Saat vaksin disuntikkan ke dalam tubuh manusia, maka ia akan memasuki sel-sel tubuh dan memerintahkan mereka untuk memproduksi protein spike virus corona.

Vaksin ini kemudian akan memicu sistem kekebalan untuk memproduksi antibdi dan mengaktifkan sel T untuk menghancurkan sel-sel yang terinfeksi. Jika pasien terpapar virus corona, maka antibodi dan sel T akan terpicu memerangi virus.

Vaksin ini menggunakan pendekatan yang sepenuhnya eksperimental untuk melatih sistem kekebalan tubuh mencegah infeksi atau patogen yang masuk ke dalam tubuh.

Pfizer dan BioNTech mengklaim kandidat vaksin yang dikembangkannya 95 persen efektif dan tidak memiliki efek samping serius. Data menunjukkan vaksin tersebut dapat mencegah Covid-19 yang ringan dan parah.

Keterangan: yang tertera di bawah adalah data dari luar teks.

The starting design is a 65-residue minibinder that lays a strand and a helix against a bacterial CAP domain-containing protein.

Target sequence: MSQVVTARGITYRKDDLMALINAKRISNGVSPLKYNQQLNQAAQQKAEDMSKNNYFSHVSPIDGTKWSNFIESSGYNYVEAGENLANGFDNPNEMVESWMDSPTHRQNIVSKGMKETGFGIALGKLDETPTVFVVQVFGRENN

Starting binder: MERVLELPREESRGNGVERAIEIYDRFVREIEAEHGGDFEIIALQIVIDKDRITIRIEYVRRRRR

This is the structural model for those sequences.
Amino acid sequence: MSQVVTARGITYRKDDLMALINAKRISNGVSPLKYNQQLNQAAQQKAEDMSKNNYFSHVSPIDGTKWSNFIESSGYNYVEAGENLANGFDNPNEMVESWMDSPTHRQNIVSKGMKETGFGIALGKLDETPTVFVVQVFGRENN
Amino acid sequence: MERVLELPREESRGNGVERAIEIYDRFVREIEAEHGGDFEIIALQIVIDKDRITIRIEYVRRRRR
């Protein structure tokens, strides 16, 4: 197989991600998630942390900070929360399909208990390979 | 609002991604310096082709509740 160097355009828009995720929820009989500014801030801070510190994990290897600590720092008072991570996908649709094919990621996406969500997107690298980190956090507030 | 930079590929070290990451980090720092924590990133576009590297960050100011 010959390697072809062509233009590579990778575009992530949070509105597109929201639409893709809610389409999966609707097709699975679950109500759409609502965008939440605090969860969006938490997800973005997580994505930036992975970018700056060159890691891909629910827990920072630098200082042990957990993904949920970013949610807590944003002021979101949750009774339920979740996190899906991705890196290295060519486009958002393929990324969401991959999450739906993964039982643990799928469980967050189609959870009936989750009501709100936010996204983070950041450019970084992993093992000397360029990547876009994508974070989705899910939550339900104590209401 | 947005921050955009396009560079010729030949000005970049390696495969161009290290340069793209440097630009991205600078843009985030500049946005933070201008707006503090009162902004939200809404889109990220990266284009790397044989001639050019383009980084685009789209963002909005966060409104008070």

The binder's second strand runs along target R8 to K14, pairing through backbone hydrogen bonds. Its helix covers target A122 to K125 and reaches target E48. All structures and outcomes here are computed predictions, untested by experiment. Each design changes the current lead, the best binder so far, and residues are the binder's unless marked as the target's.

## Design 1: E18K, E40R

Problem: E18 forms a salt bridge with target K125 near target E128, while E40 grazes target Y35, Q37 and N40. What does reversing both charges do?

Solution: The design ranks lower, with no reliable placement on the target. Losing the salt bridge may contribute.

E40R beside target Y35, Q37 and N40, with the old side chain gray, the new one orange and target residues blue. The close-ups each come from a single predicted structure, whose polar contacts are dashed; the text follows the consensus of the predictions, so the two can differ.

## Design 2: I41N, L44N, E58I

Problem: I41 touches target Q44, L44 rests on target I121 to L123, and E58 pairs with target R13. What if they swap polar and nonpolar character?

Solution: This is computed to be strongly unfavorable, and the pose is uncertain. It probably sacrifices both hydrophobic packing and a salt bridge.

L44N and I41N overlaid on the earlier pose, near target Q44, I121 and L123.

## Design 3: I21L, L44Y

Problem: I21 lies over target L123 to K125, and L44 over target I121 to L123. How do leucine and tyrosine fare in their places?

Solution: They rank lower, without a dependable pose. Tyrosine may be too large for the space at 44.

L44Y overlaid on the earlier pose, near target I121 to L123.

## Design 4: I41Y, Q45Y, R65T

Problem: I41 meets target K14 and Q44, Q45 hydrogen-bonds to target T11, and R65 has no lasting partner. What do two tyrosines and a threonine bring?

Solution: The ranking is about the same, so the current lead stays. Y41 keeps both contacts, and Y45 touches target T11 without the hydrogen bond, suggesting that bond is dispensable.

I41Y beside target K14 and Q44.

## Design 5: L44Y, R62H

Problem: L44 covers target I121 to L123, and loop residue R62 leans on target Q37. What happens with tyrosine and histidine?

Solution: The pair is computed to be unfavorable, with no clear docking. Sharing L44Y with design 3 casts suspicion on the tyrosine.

Meski demikian, efek samping atau potensi masalah yang ditimbulkan belum diketahui, bahwa apakah vaksin ini dapat menghentikan seseorang menyebarkan virus atau hanya mencegah seseorang mendapatkan gejala penyakit. Atau, apakah vaksin ini juga efektif bagi orang lanjut usia yang rentan tertular.

Sejauh ini, vaksin Pfizer tampaknya aman saat diuji coba dalam skala besar. Dengan keamanan itu, Badan Pengawas Obat dan Makanan Amerika Serikat ( FDA) pun resmi mengeluarkan otorisasi penggunaan darurat vaksin Covid-19 yang dikembangkan Pfizer dan BioNTech. Vaksin tersebut terbukti 95 persen efektif dalam mencegah Covid-19 dalam uji coba tahap akhir.

Namun, pejabat FDA Dr Marion Gruber dalam sebuah pertemuan pekan lalu mengatakan lembar fakta dan informasi resep pemberian vaksin Covid-19 Pfizer-BioNTech dapat memberikan peringatan pada orang dengan riwayat alergi parah terhadap salah satu komponen vaksin untuk tidak diberikan suntikan.

AS sendiri telah memulai vaksinasi awal pekan ini dan telah memesan 100 juta dosis vaksin Pfizer untuk penanganan Covid-19.
Rencananya, pemerintah AS akan mempercepat vaksinasi dalam beberapa minggu dan bulan mendatang, terutama apabila vaksin Covid-19 Moderna cepat disetujui.

Dengan adanya vaksin, ada alasan untuk optimis memerangi Covid-19 di AS yang kian mengerikan. Petugas kesehatan dan penghuni panti jompo akan menjadi yang pertama menerima vaksin tersebut, demikian laporan Market Watch, Selasa (15/12).

Di Indonesia, vaksin Sinovac direncanakan akan diberikan pada pertengahan tahun depan, sembari melihat efektivitas vaksin berdasarkan hasil uji klinis tahap III di Bandung.

Dengan demikian, belum diketahui mana vaksin yang lebih baik dan efektif untuk digunakan dalam peperangan melawan Covid-19. Lagipula, kita tidak bisa membuat kesimpulan bahwa vaksin dapat diberikan ke semua kalangan untuk beberapa bulan.